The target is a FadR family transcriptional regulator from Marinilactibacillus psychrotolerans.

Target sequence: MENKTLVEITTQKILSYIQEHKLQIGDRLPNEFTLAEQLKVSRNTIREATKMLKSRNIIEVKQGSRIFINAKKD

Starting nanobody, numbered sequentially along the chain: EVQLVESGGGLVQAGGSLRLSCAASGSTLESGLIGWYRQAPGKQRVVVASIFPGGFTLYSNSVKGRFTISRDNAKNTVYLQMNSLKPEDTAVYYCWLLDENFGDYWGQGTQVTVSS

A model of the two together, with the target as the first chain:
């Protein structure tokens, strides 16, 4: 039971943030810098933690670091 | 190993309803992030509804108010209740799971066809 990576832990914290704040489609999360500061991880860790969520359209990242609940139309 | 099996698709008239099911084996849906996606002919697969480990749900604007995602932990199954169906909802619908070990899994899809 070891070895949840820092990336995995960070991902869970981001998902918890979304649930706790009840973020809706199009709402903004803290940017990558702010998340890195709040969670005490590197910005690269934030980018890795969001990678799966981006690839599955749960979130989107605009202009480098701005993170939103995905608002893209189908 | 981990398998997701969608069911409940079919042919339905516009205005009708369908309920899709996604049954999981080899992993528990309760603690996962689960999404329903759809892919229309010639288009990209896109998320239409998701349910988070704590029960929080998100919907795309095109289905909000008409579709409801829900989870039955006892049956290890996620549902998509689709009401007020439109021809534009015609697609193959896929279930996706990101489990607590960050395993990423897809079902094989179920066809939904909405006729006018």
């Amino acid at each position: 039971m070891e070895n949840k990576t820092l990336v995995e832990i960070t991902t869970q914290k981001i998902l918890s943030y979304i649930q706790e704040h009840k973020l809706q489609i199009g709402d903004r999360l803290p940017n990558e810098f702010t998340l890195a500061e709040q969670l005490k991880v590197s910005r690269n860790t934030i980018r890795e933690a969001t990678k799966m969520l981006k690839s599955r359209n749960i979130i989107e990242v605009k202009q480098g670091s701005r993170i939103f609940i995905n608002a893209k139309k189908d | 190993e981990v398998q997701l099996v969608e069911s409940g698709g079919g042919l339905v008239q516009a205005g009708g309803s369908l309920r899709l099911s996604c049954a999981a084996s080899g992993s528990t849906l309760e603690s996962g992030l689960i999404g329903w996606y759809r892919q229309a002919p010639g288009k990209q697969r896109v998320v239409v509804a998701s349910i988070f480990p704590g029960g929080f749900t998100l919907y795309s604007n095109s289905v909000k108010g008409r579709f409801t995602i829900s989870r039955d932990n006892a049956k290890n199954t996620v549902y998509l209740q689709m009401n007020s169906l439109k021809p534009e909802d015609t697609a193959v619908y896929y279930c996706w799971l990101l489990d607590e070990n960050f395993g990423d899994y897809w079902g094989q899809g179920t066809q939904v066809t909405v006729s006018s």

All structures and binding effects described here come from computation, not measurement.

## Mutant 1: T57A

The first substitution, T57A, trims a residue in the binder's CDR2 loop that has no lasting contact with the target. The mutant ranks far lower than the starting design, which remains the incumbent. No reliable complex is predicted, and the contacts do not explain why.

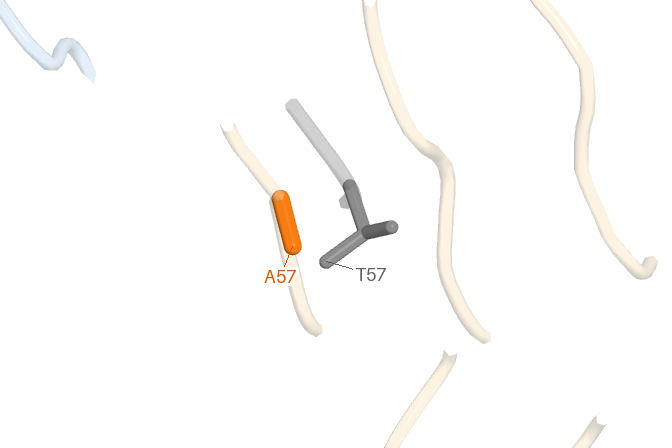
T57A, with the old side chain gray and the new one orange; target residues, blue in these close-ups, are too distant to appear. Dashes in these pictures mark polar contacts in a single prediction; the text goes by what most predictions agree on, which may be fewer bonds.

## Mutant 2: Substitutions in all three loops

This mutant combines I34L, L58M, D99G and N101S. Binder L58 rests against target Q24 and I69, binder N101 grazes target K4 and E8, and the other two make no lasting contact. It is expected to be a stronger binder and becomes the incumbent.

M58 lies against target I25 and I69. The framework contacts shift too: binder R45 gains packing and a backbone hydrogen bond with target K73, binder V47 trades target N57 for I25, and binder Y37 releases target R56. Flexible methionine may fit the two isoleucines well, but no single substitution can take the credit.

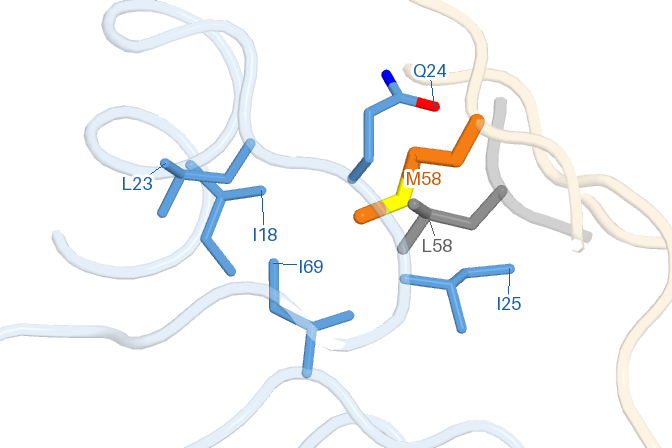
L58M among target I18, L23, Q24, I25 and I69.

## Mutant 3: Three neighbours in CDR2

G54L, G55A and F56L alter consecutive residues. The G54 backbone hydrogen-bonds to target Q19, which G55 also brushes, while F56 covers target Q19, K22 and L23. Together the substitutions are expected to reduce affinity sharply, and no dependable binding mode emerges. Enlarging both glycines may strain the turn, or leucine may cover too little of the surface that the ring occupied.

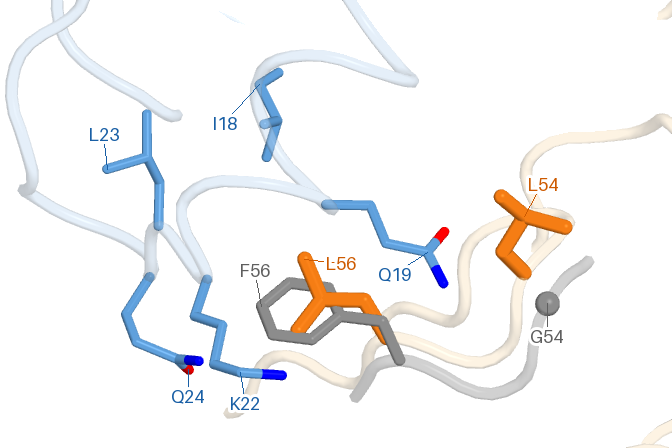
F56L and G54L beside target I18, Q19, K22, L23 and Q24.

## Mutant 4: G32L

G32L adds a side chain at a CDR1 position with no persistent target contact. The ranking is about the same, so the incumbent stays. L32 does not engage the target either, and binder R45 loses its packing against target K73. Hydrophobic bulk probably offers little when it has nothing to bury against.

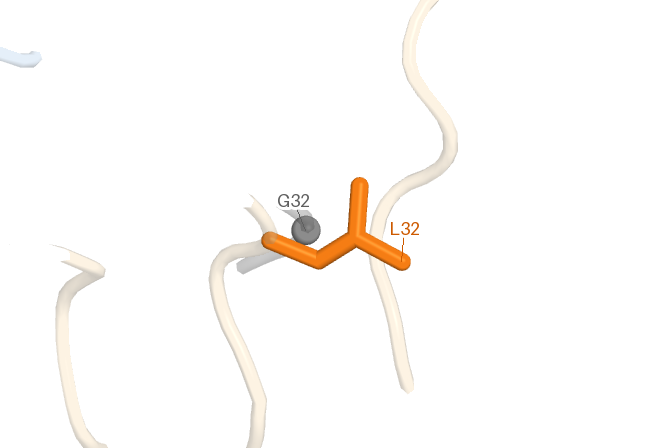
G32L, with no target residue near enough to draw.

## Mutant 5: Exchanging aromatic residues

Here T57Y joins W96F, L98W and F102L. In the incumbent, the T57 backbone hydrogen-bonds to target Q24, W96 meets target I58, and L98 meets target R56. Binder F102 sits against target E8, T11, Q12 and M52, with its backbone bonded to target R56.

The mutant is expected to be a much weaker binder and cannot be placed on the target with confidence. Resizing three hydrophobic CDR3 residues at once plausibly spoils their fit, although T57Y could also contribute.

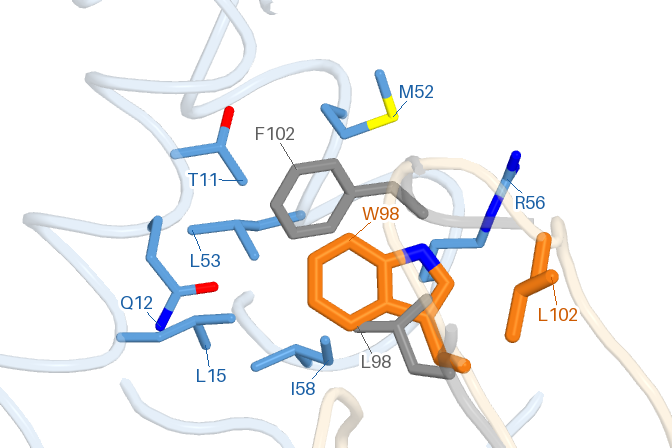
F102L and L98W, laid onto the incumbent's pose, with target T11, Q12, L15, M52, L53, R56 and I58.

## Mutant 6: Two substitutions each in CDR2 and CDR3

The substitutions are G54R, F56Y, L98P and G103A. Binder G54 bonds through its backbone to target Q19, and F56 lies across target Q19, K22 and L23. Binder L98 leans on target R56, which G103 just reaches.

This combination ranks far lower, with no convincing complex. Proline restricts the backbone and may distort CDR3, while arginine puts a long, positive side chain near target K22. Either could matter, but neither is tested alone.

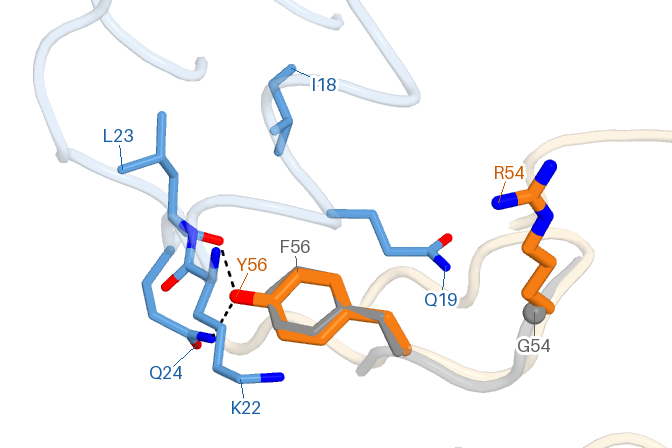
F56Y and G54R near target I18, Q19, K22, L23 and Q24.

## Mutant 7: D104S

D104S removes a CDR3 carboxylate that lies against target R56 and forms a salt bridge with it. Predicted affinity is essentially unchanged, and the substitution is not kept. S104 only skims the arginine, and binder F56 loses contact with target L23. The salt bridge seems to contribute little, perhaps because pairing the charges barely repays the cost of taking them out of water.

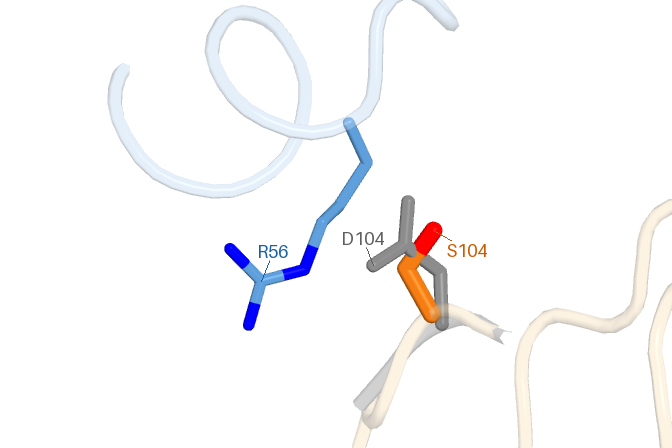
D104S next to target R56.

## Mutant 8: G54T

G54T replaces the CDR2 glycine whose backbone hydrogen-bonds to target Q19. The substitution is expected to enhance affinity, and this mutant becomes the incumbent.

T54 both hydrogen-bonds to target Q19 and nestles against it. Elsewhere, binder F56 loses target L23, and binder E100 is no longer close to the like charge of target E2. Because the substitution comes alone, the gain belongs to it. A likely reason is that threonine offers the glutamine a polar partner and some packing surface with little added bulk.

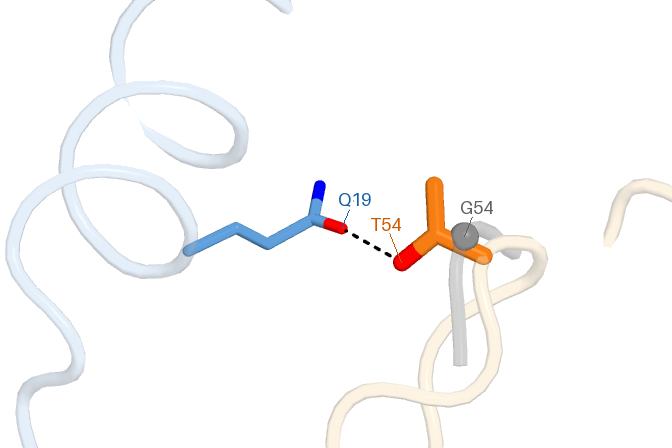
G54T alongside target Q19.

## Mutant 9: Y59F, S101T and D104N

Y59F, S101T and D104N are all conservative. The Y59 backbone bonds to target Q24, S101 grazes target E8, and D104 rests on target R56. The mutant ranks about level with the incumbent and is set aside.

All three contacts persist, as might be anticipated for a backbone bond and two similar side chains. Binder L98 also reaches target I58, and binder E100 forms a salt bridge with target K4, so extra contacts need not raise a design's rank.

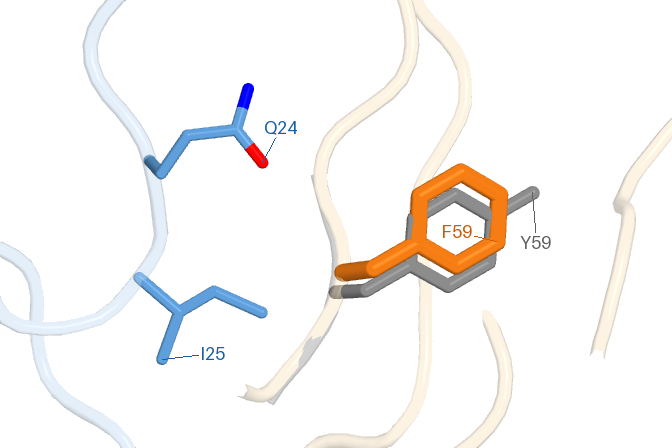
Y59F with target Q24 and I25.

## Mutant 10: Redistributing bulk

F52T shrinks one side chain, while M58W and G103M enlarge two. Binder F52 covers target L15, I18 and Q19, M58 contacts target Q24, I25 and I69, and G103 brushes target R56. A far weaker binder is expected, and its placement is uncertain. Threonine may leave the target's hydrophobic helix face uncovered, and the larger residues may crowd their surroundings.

- - - - -

Search the records for the string "design", and copy every line that holds it.

The first substitution, T57A, trims a residue in the binder's CDR2 loop that has no lasting contact with the target. The mutant ranks far lower than the starting design, which remains the incumbent. No reliable complex is predicted, and the contacts do not explain why.
All three contacts persist, as might be anticipated for a backbone bond and two similar side chains. Binder L98 also reaches target I58, and binder E100 forms a salt bridge with target K4, so extra contacts need not raise a design's rank.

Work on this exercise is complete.